Your instructions ->
Please print, exactly, only the lines in the entries below from the line that has "Result: The modelled interface improves" through the line that has "What follows from". Pictures don't go in.

Information supplied ->
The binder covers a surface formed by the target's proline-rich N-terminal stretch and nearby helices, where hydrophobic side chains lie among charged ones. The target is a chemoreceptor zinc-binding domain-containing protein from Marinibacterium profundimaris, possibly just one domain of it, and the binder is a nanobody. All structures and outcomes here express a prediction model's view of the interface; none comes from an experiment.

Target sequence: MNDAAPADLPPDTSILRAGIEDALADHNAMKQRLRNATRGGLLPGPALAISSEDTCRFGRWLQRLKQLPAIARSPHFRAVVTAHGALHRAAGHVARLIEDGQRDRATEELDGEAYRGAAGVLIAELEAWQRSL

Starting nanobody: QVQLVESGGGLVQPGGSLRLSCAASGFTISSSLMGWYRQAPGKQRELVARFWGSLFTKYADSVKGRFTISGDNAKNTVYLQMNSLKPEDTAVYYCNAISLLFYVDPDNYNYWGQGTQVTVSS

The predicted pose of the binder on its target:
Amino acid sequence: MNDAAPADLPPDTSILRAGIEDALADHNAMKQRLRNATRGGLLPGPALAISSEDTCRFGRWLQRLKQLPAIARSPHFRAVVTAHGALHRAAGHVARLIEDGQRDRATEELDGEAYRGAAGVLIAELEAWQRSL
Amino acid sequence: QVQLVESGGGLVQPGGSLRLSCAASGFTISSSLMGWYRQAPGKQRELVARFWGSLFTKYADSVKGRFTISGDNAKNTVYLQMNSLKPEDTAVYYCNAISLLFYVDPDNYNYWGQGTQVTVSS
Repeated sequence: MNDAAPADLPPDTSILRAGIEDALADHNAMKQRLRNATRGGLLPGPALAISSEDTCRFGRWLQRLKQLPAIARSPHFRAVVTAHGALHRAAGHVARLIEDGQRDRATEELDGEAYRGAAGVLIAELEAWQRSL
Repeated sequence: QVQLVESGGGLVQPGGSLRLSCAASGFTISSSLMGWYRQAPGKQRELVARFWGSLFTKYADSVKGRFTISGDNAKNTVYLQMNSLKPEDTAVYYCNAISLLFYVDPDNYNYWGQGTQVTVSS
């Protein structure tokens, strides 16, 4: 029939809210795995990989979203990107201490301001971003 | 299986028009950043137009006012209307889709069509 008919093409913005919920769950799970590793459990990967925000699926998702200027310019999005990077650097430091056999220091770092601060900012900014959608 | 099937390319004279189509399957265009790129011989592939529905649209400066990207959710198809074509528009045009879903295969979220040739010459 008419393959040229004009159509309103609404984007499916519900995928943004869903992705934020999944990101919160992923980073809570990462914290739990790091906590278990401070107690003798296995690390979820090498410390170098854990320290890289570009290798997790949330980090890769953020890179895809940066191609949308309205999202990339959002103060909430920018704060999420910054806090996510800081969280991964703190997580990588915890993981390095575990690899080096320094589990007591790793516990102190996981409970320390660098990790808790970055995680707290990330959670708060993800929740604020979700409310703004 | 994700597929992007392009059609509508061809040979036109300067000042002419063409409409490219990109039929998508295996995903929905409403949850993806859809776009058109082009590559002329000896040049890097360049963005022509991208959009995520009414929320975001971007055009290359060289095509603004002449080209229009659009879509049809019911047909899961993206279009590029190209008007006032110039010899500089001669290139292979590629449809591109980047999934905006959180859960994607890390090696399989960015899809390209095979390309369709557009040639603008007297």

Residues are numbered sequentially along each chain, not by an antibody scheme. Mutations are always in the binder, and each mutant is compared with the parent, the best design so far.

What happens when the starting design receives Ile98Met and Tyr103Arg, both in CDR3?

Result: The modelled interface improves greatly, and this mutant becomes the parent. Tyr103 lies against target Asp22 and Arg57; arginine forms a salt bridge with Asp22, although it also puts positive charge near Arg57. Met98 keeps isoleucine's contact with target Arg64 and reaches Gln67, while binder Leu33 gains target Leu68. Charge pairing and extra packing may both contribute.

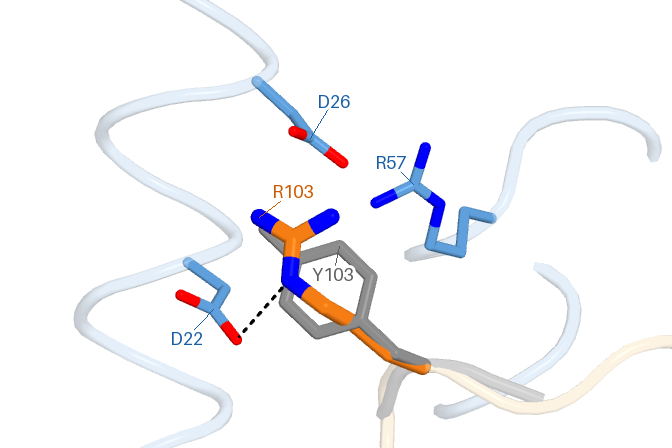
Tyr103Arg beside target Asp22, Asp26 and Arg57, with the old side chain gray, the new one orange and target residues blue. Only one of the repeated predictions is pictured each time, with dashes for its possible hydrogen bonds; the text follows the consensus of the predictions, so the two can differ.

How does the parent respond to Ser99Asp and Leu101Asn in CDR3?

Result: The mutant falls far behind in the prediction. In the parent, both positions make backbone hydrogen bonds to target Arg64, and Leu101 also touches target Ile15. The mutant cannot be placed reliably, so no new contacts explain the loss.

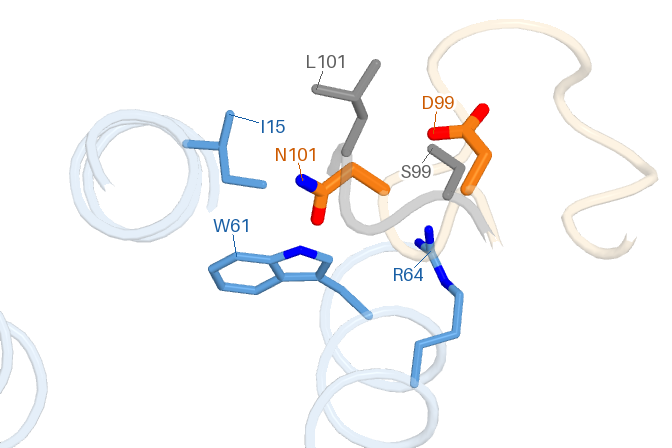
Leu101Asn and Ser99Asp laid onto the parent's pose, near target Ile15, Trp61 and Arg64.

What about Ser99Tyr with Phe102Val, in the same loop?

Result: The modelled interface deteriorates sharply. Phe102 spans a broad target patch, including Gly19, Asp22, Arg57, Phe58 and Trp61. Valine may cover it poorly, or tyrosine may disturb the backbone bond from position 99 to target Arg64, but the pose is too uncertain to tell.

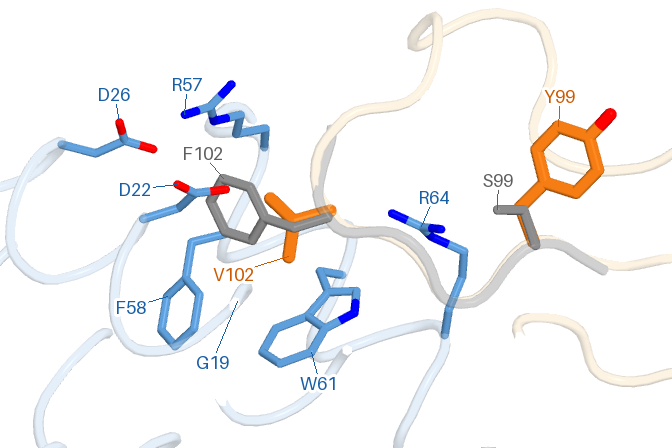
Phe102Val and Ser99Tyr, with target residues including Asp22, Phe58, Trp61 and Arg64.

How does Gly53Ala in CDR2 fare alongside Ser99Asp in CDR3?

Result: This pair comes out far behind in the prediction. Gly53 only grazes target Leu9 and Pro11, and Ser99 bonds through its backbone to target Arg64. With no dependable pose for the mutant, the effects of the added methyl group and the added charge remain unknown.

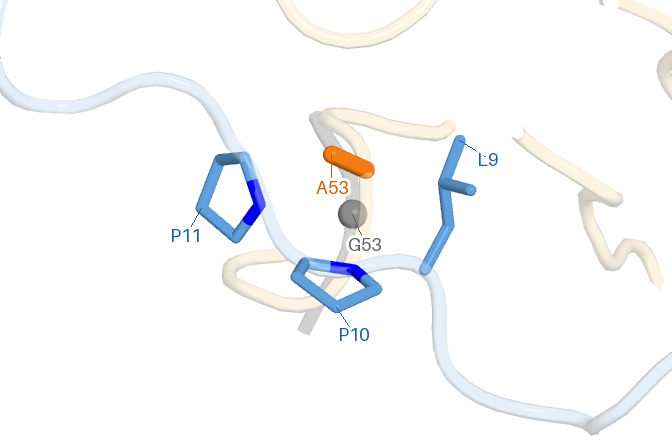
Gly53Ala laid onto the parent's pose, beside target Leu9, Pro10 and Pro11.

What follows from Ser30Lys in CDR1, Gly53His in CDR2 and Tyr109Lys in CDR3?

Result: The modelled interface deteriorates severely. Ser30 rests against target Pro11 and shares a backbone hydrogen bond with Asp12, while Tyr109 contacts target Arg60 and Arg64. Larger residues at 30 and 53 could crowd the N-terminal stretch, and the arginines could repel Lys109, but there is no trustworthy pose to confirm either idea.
---
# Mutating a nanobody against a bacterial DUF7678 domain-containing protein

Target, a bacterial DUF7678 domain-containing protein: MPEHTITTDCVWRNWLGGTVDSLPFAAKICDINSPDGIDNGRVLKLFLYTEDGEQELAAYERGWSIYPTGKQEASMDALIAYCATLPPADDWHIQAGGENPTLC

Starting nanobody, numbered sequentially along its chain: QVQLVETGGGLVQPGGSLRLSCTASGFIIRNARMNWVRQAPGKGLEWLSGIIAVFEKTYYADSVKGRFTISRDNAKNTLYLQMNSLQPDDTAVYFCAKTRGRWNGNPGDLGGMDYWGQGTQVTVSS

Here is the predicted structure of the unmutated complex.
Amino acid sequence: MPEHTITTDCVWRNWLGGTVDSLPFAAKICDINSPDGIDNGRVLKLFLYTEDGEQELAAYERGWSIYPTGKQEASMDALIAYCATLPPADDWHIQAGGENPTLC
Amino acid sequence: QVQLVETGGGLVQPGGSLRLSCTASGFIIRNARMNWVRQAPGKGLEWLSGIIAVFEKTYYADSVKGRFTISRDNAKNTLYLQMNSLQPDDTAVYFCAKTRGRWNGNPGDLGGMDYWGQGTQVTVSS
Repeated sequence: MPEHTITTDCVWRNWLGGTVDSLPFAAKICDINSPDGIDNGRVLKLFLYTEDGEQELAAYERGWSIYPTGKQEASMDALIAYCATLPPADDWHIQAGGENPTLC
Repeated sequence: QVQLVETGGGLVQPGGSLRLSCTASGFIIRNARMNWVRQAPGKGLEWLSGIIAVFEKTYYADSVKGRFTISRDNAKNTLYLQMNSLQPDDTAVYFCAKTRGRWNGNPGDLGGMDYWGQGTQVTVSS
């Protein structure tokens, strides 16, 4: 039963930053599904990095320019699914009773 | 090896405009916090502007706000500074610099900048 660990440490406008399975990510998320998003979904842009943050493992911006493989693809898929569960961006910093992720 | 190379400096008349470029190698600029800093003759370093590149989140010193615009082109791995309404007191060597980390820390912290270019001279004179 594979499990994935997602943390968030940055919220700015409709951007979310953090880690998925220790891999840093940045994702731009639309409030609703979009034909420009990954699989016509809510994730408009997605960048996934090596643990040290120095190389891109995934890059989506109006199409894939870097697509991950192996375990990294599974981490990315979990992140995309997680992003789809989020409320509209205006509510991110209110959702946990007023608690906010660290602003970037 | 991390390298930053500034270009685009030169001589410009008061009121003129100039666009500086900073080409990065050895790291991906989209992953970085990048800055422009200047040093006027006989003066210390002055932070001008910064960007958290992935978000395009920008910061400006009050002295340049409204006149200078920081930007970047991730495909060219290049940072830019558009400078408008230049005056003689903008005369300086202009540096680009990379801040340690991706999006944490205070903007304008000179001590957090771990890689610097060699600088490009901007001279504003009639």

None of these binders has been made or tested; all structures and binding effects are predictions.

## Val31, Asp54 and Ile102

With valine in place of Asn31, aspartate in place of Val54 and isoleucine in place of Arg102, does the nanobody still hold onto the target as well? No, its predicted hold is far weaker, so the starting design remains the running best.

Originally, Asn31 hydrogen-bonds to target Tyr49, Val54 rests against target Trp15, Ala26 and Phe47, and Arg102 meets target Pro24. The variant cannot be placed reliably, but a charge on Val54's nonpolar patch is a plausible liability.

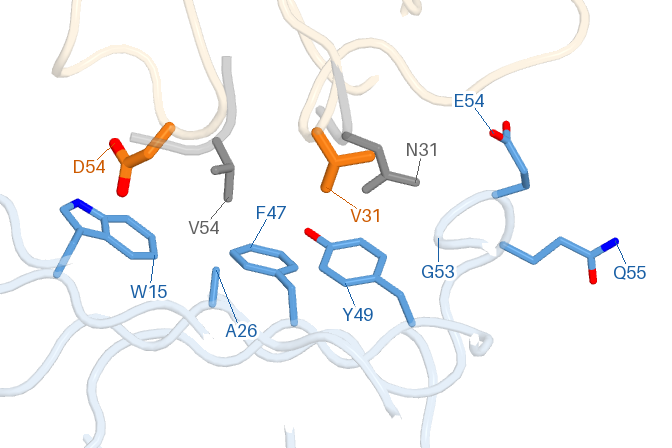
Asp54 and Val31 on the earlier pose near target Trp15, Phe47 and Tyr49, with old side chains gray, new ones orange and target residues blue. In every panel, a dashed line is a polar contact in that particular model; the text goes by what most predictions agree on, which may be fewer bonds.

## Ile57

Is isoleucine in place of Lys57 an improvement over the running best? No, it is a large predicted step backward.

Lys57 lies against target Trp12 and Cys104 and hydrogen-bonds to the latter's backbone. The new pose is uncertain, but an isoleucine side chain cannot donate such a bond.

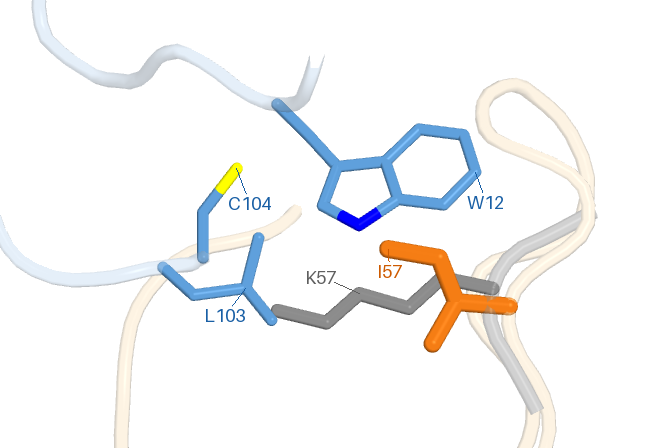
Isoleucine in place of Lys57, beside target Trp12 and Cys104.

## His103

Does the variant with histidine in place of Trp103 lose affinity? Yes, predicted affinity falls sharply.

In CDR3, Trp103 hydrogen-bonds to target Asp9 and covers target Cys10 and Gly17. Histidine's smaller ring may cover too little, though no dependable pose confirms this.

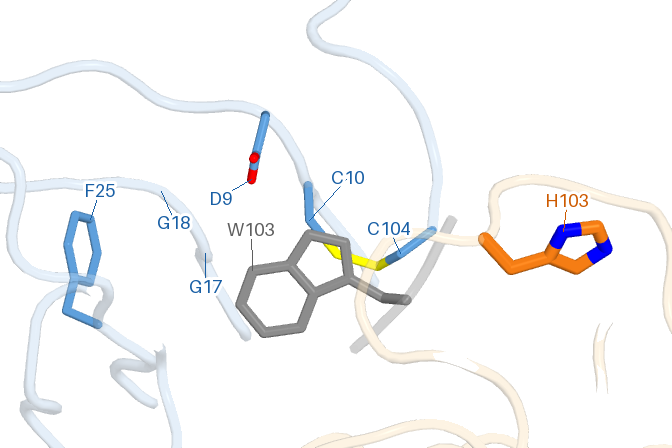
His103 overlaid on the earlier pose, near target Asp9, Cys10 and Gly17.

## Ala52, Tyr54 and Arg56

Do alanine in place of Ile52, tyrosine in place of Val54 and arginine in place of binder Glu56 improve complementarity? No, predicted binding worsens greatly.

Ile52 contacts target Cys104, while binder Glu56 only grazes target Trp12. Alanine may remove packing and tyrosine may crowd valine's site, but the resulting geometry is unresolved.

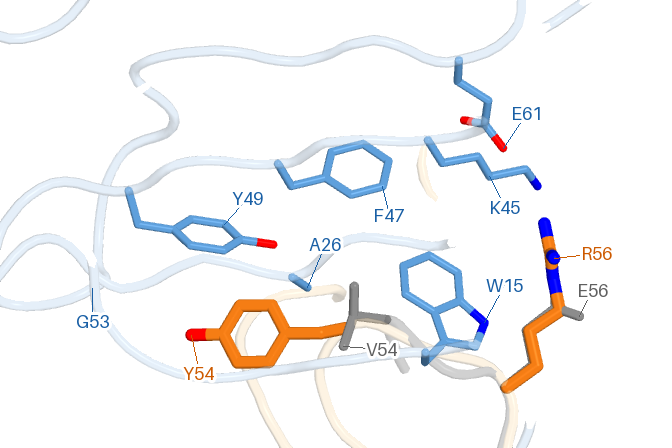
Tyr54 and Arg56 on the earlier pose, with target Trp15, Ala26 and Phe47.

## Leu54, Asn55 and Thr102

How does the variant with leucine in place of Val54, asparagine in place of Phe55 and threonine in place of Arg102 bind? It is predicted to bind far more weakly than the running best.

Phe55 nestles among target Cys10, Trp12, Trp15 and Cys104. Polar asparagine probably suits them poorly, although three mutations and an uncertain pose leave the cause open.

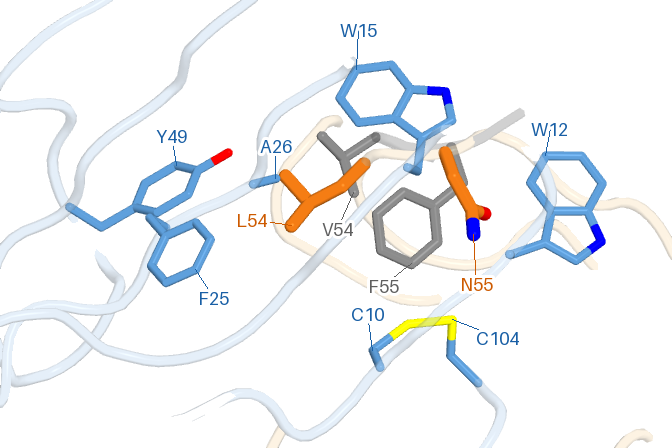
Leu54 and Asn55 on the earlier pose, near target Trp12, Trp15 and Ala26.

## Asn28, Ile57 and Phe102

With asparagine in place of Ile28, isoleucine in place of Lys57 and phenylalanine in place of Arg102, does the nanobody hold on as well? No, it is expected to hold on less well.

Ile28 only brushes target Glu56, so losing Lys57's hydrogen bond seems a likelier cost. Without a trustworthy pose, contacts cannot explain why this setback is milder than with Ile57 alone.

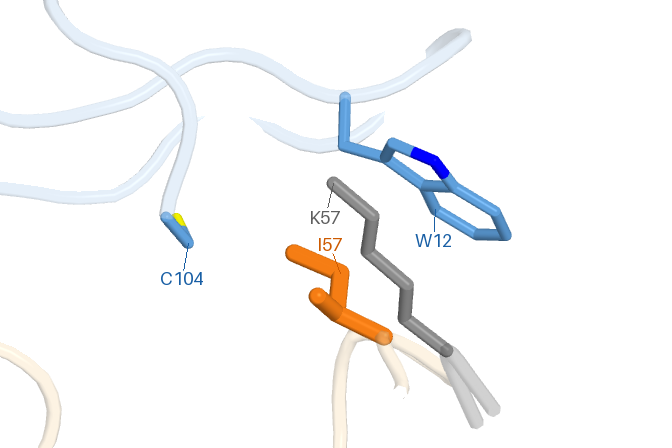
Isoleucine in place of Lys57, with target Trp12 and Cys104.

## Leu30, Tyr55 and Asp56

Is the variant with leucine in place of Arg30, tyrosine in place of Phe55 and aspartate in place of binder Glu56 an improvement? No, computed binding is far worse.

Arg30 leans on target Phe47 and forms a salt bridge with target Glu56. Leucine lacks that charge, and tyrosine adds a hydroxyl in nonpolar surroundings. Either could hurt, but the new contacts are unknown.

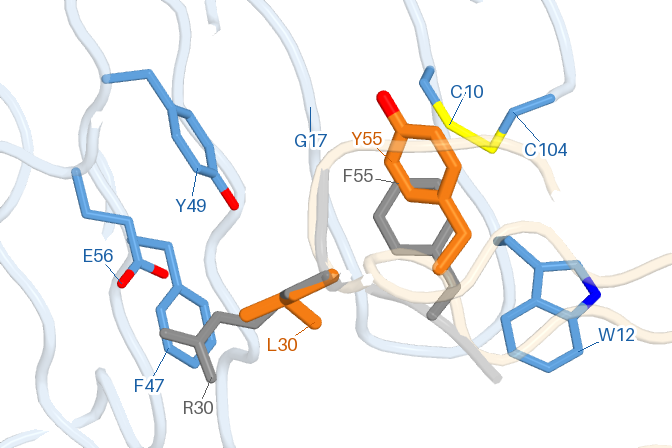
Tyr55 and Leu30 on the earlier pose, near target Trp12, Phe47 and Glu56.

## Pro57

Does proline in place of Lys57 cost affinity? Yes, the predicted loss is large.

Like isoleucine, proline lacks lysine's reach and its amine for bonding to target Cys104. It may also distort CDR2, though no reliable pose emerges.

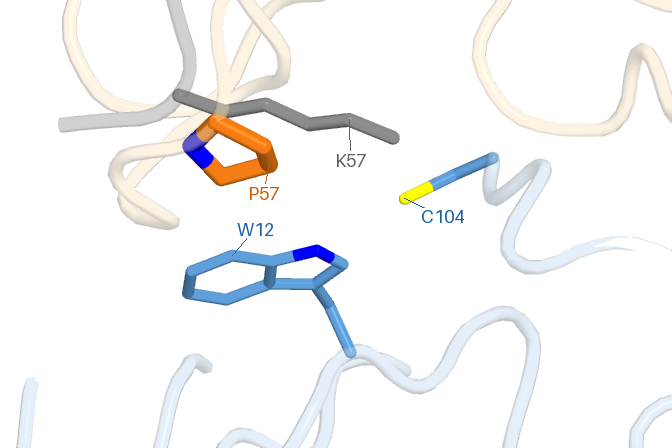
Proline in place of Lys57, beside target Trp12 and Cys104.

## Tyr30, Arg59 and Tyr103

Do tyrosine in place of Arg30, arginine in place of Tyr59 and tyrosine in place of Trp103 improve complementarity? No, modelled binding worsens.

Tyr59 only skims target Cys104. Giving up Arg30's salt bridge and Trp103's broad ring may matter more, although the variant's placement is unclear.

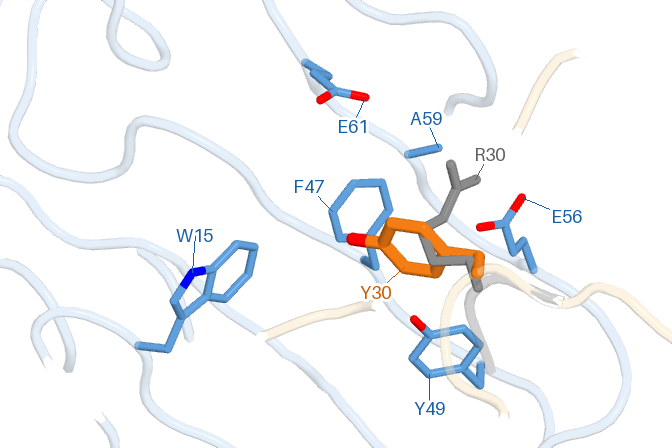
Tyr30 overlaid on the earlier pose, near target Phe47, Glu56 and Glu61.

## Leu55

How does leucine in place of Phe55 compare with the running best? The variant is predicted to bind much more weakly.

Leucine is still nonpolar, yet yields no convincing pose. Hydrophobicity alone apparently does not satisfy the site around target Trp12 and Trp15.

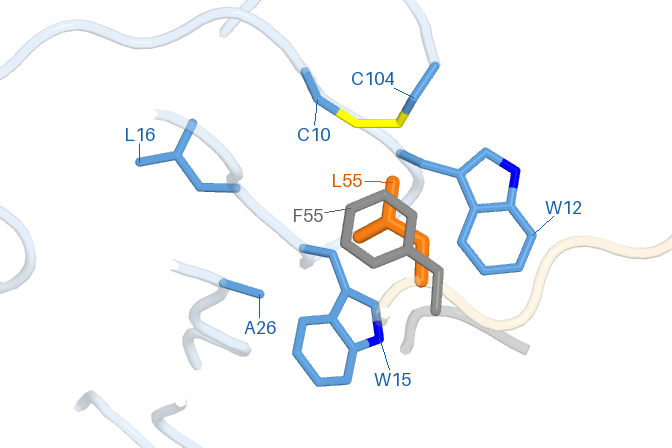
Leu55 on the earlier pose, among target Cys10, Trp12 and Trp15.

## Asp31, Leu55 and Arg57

Response below ->
Result: The modelled interface improves greatly, and this mutant becomes the parent. Tyr103 lies against target Asp22 and Arg57; arginine forms a salt bridge with Asp22, although it also puts positive charge near Arg57. Met98 keeps isoleucine's contact with target Arg64 and reaches Gln67, while binder Leu33 gains target Leu68. Charge pairing and extra packing may both contribute.

Tyr103Arg beside target Asp22, Asp26 and Arg57, with the old side chain gray, the new one orange and target residues blue. Only one of the repeated predictions is pictured each time, with dashes for its possible hydrogen bonds; the text follows the consensus of the predictions, so the two can differ.

How does the parent respond to Ser99Asp and Leu101Asn in CDR3?

Result: The mutant falls far behind in the prediction. In the parent, both positions make backbone hydrogen bonds to target Arg64, and Leu101 also touches target Ile15. The mutant cannot be placed reliably, so no new contacts explain the loss.

Leu101Asn and Ser99Asp laid onto the parent's pose, near target Ile15, Trp61 and Arg64.

What about Ser99Tyr with Phe102Val, in the same loop?

Result: The modelled interface deteriorates sharply. Phe102 spans a broad target patch, including Gly19, Asp22, Arg57, Phe58 and Trp61. Valine may cover it poorly, or tyrosine may disturb the backbone bond from position 99 to target Arg64, but the pose is too uncertain to tell.

Phe102Val and Ser99Tyr, with target residues including Asp22, Phe58, Trp61 and Arg64.

How does Gly53Ala in CDR2 fare alongside Ser99Asp in CDR3?

Result: This pair comes out far behind in the prediction. Gly53 only grazes target Leu9 and Pro11, and Ser99 bonds through its backbone to target Arg64. With no dependable pose for the mutant, the effects of the added methyl group and the added charge remain unknown.

Gly53Ala laid onto the parent's pose, beside target Leu9, Pro10 and Pro11.

What follows from Ser30Lys in CDR1, Gly53His in CDR2 and Tyr109Lys in CDR3?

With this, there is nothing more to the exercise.